Strafe muss sein! – Muss Strafe sein?, Teil 2

Man kann in ein Kind nichts hineinprügeln, aber vieles herausstreicheln.
Astrid Lindgren

Modische Trends, die keinem nützen

Im Moment erleben wir eine wahre Renaissance autoritärer Erziehungsmethoden: Mit Verboten (z.B. Fernsehverbot), Einsperren und dem so genannten „stillen Stuhl“ sollen Kindern Grenzen aufgezeigt werden. In TV-Sendungen wie „Die Super Nanny“ bzw. „Die Supermamas“ werden diese Relikte aus der pädagogischen Mottenkiste einem Millionenpublikum als Allround-Lösungen für schwierige Situationen im Erziehungsalltag ans Herz gelegt. Manch eine/r wird sich daran erinnern können, Stubenarrest bekommen oder zur Strafe in der Ecke gestanden zu haben. Sind wir dadurch bessere Menschen geworden? Hat es unseren Eltern das Erziehen erleichtert? Sicher nicht. Lesen Sie in diesem Artikel, wie selbst „schwierige“ Kinder unter Lob und Zutrauen aufblühen, kooperativer und umgänglicher werden.

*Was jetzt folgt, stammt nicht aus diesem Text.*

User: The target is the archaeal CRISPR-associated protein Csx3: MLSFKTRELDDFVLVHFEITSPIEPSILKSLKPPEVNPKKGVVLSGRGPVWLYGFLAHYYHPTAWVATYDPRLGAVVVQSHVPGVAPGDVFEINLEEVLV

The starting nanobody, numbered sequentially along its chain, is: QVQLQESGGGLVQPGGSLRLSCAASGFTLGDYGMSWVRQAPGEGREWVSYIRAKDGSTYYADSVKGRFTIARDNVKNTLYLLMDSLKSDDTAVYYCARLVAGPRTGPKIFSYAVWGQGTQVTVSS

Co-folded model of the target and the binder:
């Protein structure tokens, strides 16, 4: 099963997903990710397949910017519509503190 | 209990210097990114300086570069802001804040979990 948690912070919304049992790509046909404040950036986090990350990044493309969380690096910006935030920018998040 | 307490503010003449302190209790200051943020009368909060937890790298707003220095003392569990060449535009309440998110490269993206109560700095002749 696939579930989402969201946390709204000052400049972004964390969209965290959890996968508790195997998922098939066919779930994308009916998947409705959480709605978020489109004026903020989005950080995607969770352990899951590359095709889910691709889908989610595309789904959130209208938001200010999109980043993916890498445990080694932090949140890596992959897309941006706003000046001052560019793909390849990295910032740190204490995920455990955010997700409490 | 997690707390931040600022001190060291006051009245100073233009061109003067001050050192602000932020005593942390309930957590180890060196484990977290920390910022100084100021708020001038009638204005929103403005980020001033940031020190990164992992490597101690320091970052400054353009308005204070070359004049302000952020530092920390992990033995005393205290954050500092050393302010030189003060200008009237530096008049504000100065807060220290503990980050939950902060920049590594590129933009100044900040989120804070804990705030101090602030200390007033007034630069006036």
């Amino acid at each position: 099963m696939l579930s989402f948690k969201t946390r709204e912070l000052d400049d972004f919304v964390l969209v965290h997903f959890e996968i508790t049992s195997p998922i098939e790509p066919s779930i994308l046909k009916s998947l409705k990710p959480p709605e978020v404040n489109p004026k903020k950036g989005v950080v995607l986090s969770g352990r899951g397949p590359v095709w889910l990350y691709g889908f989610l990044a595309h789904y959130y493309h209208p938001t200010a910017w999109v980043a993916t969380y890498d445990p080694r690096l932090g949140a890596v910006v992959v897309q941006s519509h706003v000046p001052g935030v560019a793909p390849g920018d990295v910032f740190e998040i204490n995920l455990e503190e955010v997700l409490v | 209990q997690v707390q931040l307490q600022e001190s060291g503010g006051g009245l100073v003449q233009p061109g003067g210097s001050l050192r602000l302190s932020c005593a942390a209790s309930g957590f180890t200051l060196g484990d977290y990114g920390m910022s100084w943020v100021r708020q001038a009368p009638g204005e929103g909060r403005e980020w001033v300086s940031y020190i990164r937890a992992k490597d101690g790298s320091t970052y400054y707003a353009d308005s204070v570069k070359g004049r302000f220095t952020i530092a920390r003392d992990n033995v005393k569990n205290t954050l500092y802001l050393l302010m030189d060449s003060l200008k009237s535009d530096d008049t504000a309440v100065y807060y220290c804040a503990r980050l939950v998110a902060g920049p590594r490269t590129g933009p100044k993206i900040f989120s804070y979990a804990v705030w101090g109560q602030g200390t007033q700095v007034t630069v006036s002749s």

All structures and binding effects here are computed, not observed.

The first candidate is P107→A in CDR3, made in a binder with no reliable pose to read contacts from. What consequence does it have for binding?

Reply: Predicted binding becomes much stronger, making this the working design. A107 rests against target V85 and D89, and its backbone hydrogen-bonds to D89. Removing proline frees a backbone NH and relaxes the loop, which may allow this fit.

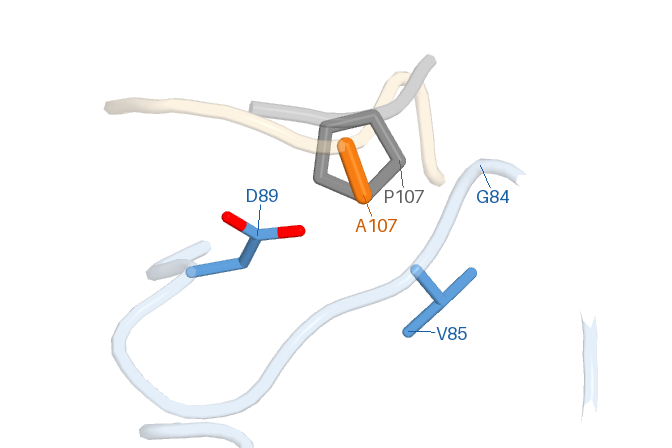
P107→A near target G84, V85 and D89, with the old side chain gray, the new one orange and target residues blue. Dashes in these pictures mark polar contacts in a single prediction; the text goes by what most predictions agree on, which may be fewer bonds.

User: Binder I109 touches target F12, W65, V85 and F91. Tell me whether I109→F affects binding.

Was bedeutet „Lob statt Strafe“?

„Ich kann mein Kind für falsches Verhalten doch nicht belohnen!“ sagen viele Eltern, wenn sie das erste Mal über den Grundsatz „Lob statt Strafe“ stolpern. Damit haben sie vollkommen Recht. Kinder brauchen Grenzen. Auf unakzeptables Verhalten reagiert man am besten mit natürlichen oder logischen Konsequenzen. Wir Eltern müssen uns im Klaren darüber werden, wo unsere persönliche Schmerzgrenze ist, d.h. was wir erlauben können und was nicht. Es tut Kindern gut, wenn ihre Eltern auf ähnliches Verhalten ähnlich reagieren: Was heute erlaubt ist, ist auch morgen erlaubt. Was heute verboten ist, wird auch morgen nicht toleriert. Nur das ist mit Konsequenz gemeint – kein Schimpfen oder Strafen. Das Prinzip „Lob statt Strafe“ ist eine echte Alternative zu einem vorwiegend strafenden Erziehungsstil. Es bedeutet, dass man gute Ansätze beim Kind mit gezieltem Lob fördern kann. Das bringt mehr als jede Strafe.

Lernen durch positive Verstärkung

Angelsachsen nennen es „catch them being good“, was ungefähr so viel heißt wie „Nutze jede Gelegenheit, ein Kind beim richtigen Verhalten zu ertappen“. Wie sonst sollte ein Kind herausfinden, dass es auf dem richtigen Weg ist, wenn wir es ihm nicht sagen? Wollen wir mehr von einem bestimmten Verhalten sehen, müssen wir das Kind dafür belohnen, z.B. in Form eines anerkennenden Wortes, einem Lächeln, ein paar Minuten unserer Zeit. Das erhöht die Wahrscheinlichkeit, dass das Kind das erwünschte Verhalten öfter zeigt. Jedes Kind möchte seinen Eltern Freude machen. Allerdings braucht es die Gewissheit, dass wir seine Bemühungen und Erfolge anerkennen. Wohlverhalten muss sich für das Kind lohnen. Erwachsene tun am liebsten die Dinge, die für sie von Vorteil sind. Warum sollte es bei unseren Kindern anders sein?

Viermal Lob für einmal Kritik

Wer ein Kind tadelt, sollte nachfolgend vier Gelegenheiten zum Loben nutzen. Sie glauben, dass Sie an Ihrem Kind selbst in einer Woche keine vier lobenswerten Verhaltensweisen finden können? Dann sollten Sie es künftig seltener kritisieren. Es nützt Kindern nichts, wenn wir ihnen sagen, was sie alles falsch machen. Dauerkritik schwächt das Selbstwertgefühl und verdeutlicht dem Kind nicht, was es stattdessen tun soll. Halten Sie nach vermeintlich Selbstverständlichem Ausschau: Hat ihr Kind seine Jacke aufgehängt? Dann hat es ein Lob verdient. Hat Ihr Kind etwas getan, das ihm schwer fällt? Dann ist ein größeres Lob fällig. Bewährt haben sich Punktepläne, mit denen sich Kinder für bestimmtes Verhalten Privilegien oder kleine Belohnungen verdienen können. So könnte ein Kind für einmal Zimmeraufräumen mit 30 Fernsehminuten belohnt werden. Das ist viel besser als das Androhen von Fernsehverbot für den Fall, dass das Kind nicht aufräumt. Es motiviert, es verschafft dem Kind Erfolgserlebnisse und es erspart uns Eltern Schimpfen und Strafen. Probieren Sie es aus!